━━━ Data records

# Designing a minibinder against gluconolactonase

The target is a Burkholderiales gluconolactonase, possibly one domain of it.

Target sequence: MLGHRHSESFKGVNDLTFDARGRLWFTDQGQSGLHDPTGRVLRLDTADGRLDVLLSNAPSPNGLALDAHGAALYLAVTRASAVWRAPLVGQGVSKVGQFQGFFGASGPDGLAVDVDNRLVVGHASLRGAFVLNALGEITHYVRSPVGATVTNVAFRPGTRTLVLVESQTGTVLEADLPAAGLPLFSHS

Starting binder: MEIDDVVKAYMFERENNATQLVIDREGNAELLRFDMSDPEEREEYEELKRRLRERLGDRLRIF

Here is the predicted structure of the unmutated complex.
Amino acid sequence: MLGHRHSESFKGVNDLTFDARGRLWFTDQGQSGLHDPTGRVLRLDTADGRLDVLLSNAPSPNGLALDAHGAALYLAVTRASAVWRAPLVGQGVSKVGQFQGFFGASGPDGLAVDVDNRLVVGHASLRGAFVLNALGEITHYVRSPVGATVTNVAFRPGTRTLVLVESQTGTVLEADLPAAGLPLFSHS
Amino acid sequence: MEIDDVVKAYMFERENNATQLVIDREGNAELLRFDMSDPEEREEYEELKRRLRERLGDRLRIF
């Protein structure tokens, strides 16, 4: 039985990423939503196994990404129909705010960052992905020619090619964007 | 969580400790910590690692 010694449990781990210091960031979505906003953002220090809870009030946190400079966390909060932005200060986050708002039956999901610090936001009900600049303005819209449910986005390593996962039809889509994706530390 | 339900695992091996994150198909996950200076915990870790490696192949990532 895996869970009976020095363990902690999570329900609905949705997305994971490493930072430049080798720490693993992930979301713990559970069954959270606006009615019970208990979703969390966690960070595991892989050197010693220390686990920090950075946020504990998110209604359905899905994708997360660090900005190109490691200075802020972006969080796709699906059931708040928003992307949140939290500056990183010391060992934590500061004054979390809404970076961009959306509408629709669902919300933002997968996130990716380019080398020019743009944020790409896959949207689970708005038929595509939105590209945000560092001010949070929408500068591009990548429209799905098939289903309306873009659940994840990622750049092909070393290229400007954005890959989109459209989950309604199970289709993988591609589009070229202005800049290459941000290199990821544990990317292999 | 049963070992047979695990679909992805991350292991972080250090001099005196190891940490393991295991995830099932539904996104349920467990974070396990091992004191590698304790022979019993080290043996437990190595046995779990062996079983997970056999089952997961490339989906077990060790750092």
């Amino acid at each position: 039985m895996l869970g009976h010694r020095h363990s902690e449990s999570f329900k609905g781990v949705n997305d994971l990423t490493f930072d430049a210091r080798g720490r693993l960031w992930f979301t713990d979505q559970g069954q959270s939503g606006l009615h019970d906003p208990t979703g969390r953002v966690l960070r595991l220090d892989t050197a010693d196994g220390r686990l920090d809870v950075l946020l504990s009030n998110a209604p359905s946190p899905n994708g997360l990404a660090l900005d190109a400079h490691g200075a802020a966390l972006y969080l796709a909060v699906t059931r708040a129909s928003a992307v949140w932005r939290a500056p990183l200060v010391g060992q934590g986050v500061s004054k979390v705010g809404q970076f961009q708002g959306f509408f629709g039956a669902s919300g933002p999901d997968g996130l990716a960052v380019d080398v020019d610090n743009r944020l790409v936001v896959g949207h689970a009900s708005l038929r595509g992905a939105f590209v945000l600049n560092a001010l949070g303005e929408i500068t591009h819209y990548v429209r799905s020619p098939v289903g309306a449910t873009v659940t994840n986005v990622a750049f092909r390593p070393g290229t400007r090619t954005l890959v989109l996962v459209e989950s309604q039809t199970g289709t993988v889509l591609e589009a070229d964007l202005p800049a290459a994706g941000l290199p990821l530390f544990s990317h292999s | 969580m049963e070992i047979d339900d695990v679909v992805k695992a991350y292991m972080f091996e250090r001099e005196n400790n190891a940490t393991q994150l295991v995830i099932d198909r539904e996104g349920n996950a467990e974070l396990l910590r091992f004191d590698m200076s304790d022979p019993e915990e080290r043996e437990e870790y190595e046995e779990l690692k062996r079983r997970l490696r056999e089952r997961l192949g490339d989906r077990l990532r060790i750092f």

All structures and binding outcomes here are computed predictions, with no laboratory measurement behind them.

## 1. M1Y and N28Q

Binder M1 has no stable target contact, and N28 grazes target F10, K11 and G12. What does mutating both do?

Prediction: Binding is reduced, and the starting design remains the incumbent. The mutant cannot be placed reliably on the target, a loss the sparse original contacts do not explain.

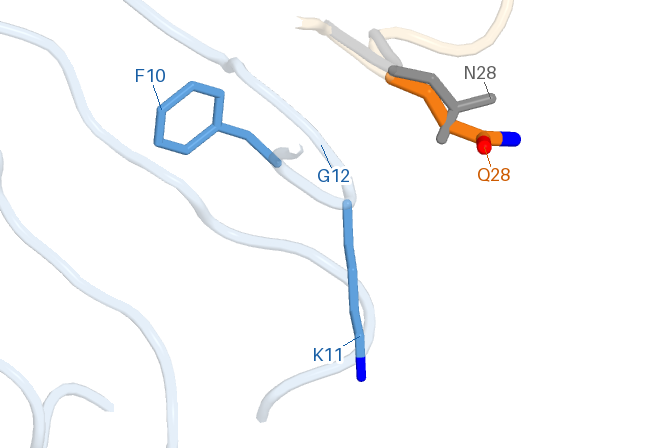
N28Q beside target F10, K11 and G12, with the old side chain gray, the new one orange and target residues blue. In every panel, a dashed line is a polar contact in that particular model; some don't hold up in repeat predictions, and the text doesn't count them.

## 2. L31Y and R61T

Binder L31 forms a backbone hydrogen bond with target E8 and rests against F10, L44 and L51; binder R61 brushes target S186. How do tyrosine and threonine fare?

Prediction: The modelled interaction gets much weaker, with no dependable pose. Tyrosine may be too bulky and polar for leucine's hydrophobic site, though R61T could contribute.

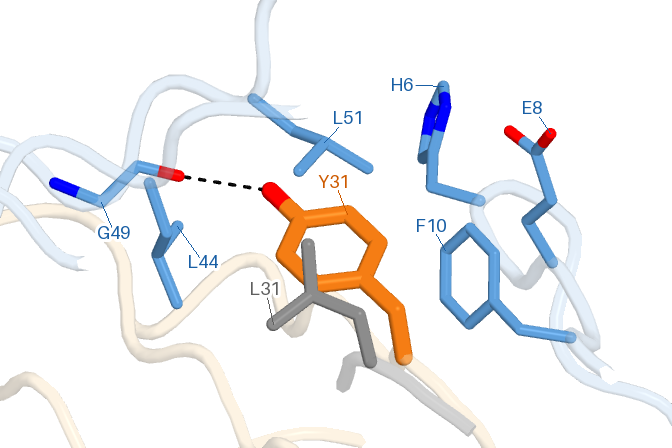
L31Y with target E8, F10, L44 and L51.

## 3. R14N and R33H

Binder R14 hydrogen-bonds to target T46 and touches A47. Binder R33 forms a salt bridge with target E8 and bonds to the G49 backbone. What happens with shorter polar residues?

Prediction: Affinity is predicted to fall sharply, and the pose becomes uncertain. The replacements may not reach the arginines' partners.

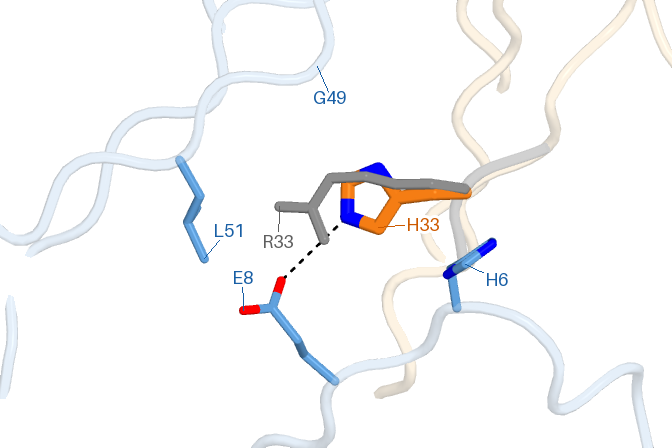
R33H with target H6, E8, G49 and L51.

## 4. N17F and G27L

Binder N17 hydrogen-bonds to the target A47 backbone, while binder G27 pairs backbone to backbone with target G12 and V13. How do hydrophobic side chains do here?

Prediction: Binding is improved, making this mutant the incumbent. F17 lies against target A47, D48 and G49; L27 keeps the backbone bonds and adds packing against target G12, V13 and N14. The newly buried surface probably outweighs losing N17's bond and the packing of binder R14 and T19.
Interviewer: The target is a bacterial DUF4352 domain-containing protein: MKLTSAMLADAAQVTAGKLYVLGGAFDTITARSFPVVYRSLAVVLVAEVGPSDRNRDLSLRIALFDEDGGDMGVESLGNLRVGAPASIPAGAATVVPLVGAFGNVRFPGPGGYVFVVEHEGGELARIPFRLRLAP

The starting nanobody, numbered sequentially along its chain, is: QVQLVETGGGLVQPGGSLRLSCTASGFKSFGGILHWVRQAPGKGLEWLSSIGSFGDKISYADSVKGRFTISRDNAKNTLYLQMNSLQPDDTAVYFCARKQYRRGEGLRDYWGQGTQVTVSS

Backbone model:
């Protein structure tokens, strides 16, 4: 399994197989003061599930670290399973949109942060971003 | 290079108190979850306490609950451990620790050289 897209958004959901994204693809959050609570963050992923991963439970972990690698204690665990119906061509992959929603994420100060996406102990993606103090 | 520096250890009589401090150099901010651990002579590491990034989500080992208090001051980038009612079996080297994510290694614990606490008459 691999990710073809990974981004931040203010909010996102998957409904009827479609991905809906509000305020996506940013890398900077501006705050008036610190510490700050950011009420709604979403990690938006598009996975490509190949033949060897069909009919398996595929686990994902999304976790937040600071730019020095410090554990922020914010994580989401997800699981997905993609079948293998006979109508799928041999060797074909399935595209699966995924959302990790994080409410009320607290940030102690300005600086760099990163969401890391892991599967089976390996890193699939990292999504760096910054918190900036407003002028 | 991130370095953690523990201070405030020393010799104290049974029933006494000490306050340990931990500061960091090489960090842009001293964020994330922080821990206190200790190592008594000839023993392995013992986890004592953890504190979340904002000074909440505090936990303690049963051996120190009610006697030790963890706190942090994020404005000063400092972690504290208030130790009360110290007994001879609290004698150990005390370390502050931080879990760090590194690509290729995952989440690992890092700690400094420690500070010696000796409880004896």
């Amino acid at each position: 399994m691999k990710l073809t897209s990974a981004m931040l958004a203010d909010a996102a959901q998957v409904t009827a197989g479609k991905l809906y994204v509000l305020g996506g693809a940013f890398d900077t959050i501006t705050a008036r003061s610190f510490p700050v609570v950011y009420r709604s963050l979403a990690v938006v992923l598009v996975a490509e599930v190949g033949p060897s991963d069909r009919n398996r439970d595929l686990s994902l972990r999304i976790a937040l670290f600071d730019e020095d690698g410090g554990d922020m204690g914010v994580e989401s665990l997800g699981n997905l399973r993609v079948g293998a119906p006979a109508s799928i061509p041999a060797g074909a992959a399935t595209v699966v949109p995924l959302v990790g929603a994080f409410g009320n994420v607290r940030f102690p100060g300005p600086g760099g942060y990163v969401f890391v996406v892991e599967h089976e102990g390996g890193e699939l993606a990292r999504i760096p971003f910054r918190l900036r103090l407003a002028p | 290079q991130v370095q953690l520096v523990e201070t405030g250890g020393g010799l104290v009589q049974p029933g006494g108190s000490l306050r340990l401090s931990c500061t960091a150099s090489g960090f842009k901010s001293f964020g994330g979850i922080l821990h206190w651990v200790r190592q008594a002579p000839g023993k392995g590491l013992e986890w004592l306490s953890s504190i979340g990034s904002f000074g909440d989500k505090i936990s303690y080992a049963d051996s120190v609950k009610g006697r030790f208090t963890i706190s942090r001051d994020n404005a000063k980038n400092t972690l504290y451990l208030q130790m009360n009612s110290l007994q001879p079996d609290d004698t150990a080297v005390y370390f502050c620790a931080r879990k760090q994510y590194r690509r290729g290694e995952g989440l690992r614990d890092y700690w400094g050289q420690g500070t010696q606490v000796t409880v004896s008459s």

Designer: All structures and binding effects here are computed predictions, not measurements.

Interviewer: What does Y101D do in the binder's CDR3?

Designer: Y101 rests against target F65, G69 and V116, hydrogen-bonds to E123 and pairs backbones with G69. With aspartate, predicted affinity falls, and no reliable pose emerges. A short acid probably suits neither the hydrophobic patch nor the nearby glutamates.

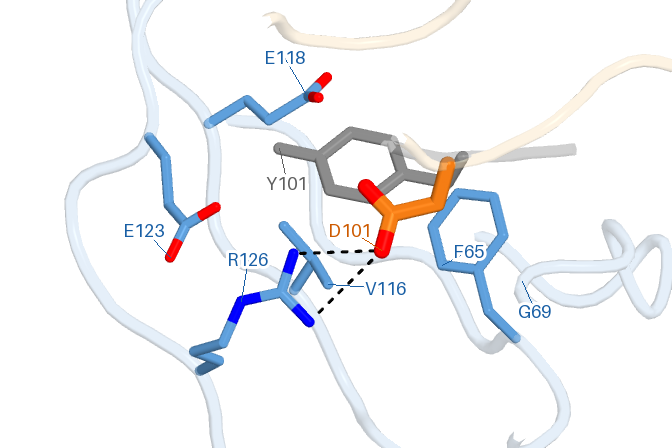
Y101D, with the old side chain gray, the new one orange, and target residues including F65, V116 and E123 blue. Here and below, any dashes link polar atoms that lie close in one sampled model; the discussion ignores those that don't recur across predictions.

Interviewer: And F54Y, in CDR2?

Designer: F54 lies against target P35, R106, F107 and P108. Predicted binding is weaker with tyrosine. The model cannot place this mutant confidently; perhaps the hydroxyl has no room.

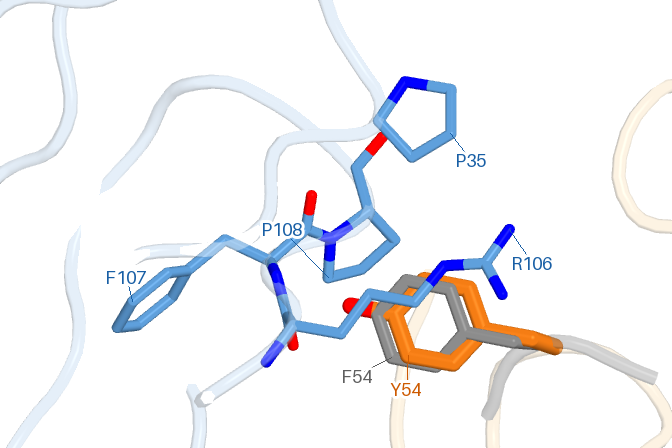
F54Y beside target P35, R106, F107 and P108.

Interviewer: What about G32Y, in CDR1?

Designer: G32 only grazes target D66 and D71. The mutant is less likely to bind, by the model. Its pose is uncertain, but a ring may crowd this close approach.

━━━━━━

What is expected = Give again, word for word, only the lines from the line containing "Interviewer: And F54Y, in CDR2?" through the last line above, both included; leave the pictures out.

Output for this task =
Interviewer: And F54Y, in CDR2?

Designer: F54 lies against target P35, R106, F107 and P108. Predicted binding is weaker with tyrosine. The model cannot place this mutant confidently; perhaps the hydroxyl has no room.

F54Y beside target P35, R106, F107 and P108.

Interviewer: What about G32Y, in CDR1?

Designer: G32 only grazes target D66 and D71. The mutant is less likely to bind, by the model. Its pose is uncertain, but a ring may crowd this close approach.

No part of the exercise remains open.